Alle wollen Weltmeister werden, doch nur drei haben wirklich Chancen. Das UTSC Forum Wien, der TK J. Calábkove Ostrava aus Tschechien und Savaria TSE Szombathely sind gut, doch Bremerhaven, Klaipéda und Aachen sind perfekt. Nach der Vorrunde lichtet sich das Feld auf 13 Teams, im Finale dürfen nur noch sechs antreten. Der Kampf der Titanen ist auch ein Kampf der Stile. Akrobatische Einlagen wie eine kaum zu schaffende Pirouette in der Hocke oder eine elegante Variation der so genannten Sambarolle sind die atemraubenden Geheimwaffen der Litauer. Das ist Showtanz, das ist Ballett.

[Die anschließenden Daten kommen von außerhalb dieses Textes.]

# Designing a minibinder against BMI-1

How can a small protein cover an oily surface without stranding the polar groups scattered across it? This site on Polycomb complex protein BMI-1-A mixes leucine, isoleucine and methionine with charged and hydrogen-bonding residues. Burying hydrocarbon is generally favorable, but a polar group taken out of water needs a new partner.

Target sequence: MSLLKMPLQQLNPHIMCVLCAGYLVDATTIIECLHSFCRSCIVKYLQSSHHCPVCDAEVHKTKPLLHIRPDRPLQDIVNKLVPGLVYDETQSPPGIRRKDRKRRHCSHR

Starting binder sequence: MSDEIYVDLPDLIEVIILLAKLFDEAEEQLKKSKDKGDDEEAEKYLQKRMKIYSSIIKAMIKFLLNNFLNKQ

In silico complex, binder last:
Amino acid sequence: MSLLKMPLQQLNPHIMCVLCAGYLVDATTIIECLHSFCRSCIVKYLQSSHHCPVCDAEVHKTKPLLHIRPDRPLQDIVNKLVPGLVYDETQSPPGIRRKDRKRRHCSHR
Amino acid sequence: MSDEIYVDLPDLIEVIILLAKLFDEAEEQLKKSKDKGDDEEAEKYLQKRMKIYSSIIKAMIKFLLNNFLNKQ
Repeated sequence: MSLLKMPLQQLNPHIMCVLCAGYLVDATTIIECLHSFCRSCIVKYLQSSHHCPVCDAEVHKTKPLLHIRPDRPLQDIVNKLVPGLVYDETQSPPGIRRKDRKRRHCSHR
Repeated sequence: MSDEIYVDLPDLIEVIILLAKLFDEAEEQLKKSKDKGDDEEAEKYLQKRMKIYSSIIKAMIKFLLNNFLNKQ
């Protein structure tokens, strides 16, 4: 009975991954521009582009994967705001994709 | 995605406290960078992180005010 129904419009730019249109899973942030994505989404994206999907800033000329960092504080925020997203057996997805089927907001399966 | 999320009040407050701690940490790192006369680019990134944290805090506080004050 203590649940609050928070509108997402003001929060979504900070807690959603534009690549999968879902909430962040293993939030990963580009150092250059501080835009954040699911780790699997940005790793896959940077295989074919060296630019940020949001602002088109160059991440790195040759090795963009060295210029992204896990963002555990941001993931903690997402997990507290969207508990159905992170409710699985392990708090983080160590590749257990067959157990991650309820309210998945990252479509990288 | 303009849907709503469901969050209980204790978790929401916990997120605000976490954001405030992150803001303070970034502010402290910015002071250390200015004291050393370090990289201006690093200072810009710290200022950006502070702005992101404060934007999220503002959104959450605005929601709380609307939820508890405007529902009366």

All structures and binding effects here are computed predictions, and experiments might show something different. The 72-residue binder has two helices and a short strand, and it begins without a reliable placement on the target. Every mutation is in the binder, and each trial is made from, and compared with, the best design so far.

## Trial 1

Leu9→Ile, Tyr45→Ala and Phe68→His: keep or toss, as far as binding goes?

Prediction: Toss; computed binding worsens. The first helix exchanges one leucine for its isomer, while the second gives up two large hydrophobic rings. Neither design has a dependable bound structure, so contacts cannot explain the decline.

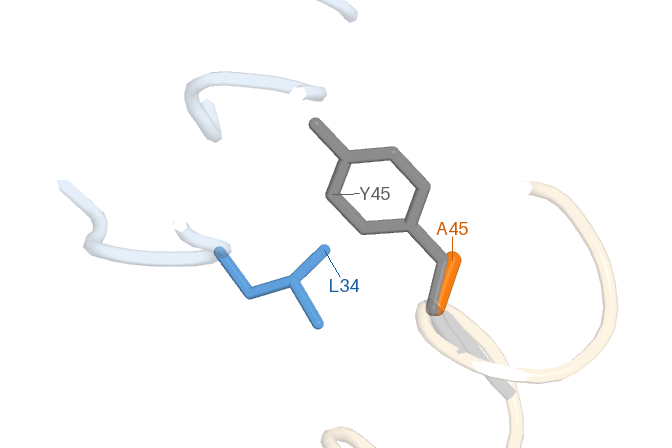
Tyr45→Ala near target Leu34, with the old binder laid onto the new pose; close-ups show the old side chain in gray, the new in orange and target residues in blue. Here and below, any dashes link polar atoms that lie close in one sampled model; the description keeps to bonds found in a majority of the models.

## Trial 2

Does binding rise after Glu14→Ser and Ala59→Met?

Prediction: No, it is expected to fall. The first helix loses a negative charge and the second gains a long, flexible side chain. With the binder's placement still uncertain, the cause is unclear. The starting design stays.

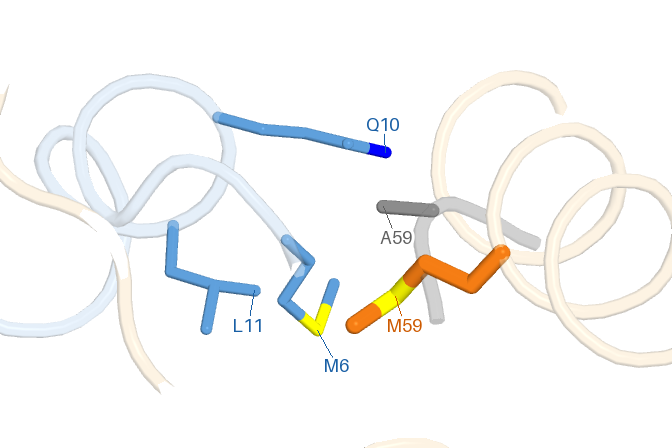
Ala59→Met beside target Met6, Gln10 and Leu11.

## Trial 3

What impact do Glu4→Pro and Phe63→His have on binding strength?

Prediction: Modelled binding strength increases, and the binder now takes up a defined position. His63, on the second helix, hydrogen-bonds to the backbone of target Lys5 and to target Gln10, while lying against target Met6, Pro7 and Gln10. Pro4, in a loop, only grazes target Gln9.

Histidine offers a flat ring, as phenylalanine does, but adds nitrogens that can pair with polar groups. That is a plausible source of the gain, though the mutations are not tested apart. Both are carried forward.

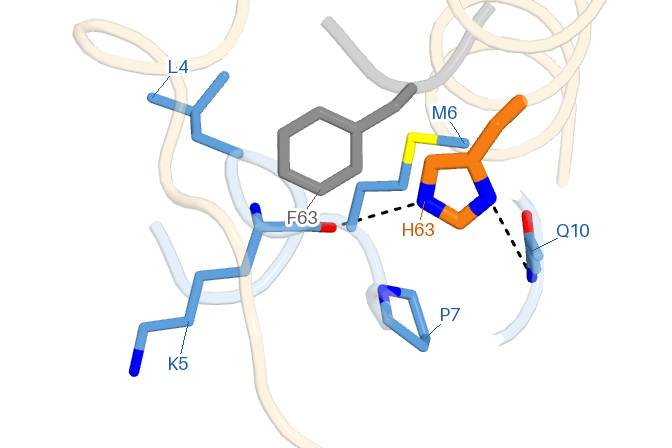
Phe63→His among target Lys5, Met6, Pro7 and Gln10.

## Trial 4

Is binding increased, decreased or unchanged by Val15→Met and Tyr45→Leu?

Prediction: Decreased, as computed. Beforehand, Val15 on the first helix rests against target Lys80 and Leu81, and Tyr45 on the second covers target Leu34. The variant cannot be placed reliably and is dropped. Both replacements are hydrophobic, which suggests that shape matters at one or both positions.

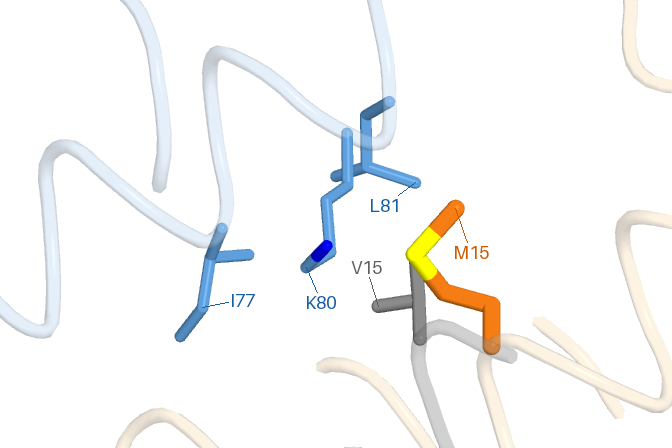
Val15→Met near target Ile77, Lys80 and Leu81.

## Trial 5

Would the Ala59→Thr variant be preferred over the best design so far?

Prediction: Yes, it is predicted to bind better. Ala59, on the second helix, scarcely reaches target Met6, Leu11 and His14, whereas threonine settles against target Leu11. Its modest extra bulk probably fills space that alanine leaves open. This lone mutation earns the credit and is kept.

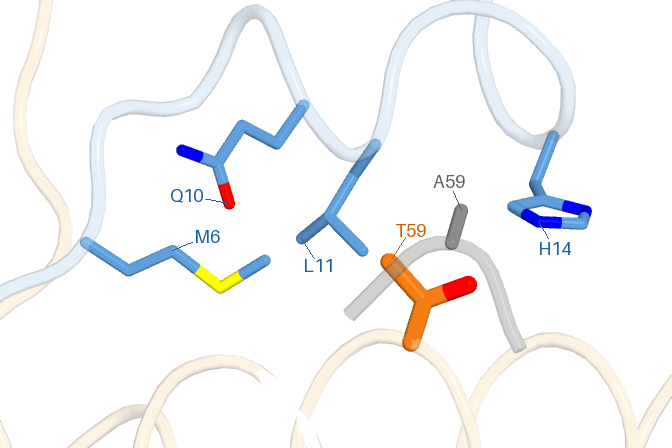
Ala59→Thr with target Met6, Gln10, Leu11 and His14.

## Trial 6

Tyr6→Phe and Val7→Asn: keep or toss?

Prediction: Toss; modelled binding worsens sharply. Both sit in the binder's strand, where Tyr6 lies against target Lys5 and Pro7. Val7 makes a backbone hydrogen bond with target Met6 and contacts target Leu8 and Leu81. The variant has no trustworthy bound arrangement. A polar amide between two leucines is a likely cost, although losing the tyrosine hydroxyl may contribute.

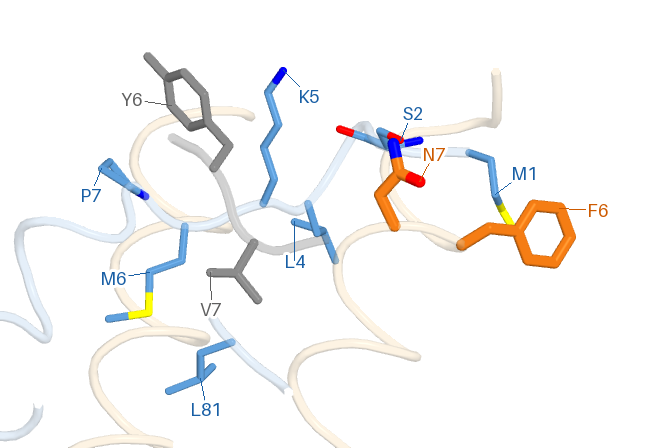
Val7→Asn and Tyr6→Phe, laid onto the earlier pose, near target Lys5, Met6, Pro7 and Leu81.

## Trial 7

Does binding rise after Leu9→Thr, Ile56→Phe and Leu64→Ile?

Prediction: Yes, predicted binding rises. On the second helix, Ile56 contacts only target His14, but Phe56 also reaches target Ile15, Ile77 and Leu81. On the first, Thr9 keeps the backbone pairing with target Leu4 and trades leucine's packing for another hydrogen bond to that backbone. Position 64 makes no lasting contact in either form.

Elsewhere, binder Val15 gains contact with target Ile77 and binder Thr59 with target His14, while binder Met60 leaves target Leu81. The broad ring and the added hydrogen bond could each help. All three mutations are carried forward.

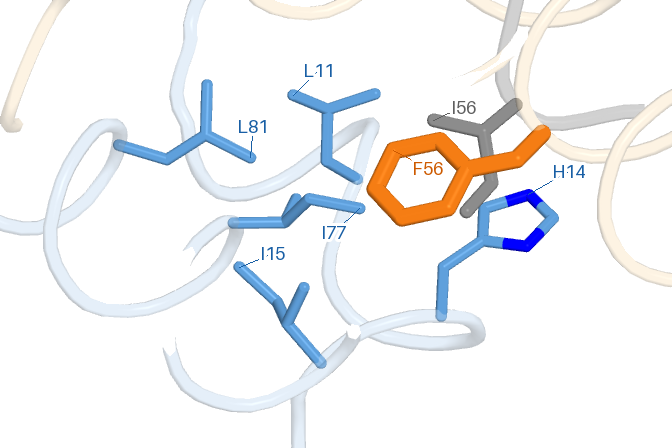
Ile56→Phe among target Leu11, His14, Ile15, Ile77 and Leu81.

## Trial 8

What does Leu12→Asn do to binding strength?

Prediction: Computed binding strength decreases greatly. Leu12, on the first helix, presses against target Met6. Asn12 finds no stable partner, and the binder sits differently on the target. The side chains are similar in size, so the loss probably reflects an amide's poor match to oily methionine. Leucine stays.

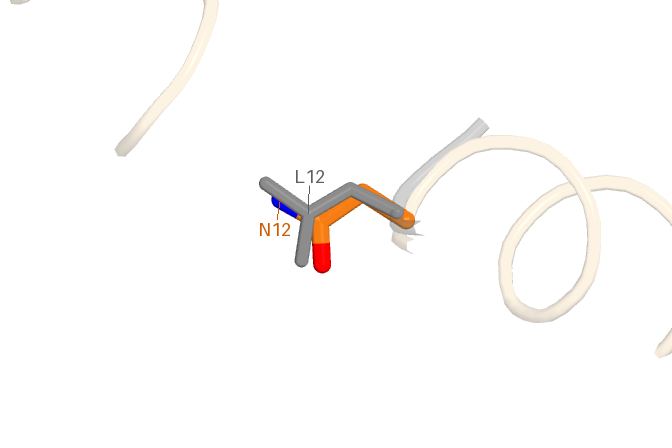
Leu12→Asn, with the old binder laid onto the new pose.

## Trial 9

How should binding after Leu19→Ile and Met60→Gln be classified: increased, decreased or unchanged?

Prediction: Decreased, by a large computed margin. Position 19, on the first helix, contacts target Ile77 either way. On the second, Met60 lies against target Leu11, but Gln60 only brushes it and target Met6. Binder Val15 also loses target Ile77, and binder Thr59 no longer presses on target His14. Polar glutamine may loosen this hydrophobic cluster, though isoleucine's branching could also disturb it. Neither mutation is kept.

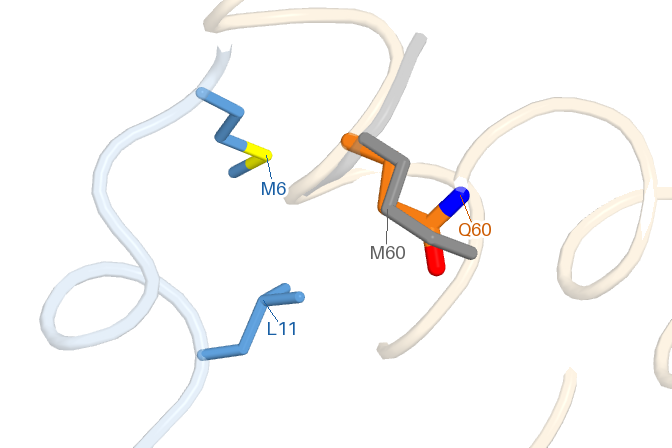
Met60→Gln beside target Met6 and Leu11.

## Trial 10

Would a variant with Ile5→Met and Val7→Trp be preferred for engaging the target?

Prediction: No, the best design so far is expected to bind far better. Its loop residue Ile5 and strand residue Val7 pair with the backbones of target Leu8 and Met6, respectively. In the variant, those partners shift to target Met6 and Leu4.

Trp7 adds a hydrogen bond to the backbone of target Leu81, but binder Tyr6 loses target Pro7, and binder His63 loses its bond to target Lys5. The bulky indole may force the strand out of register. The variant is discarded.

Aber, so wenden die Kritiker ein, das ist nicht mehr unbedingt Latein. Die Deutschen dagegen setzen auf die Binnenbewegung der Tänzer-Innen: Da hat der Jive den Swing, den er haben soll. Da sind die Bewegungen der Rumba so flirtend, wie sie sein sollen. Und da wird das, was im Paartanz als gut gilt, zur Formation verachtfacht. Gemeinerweise werden die Choreographien nicht gewertet, wohl aber die gleichmäßige Ausführung aller Schwierigkeiten. Und da kann sich an diesem langen Samstag die TSG Bremerhaven wieder einmal von Runde zu Runde steigern. Pure Energie erfüllt die Stadthalle zu Bremerhaven, es knistert, es glüht, es riecht nach Schweiß, dann endlich – die offene Wertung: Zweimal die zwei! Fünfmal die eins! Es reicht! Jubel! Tränen! Ekstase!

Nur die Schlaglöcher auf dem Parkplatz der Stadthalle Bremerhaven sind so tief wie in Buster-Keaton-Filmen.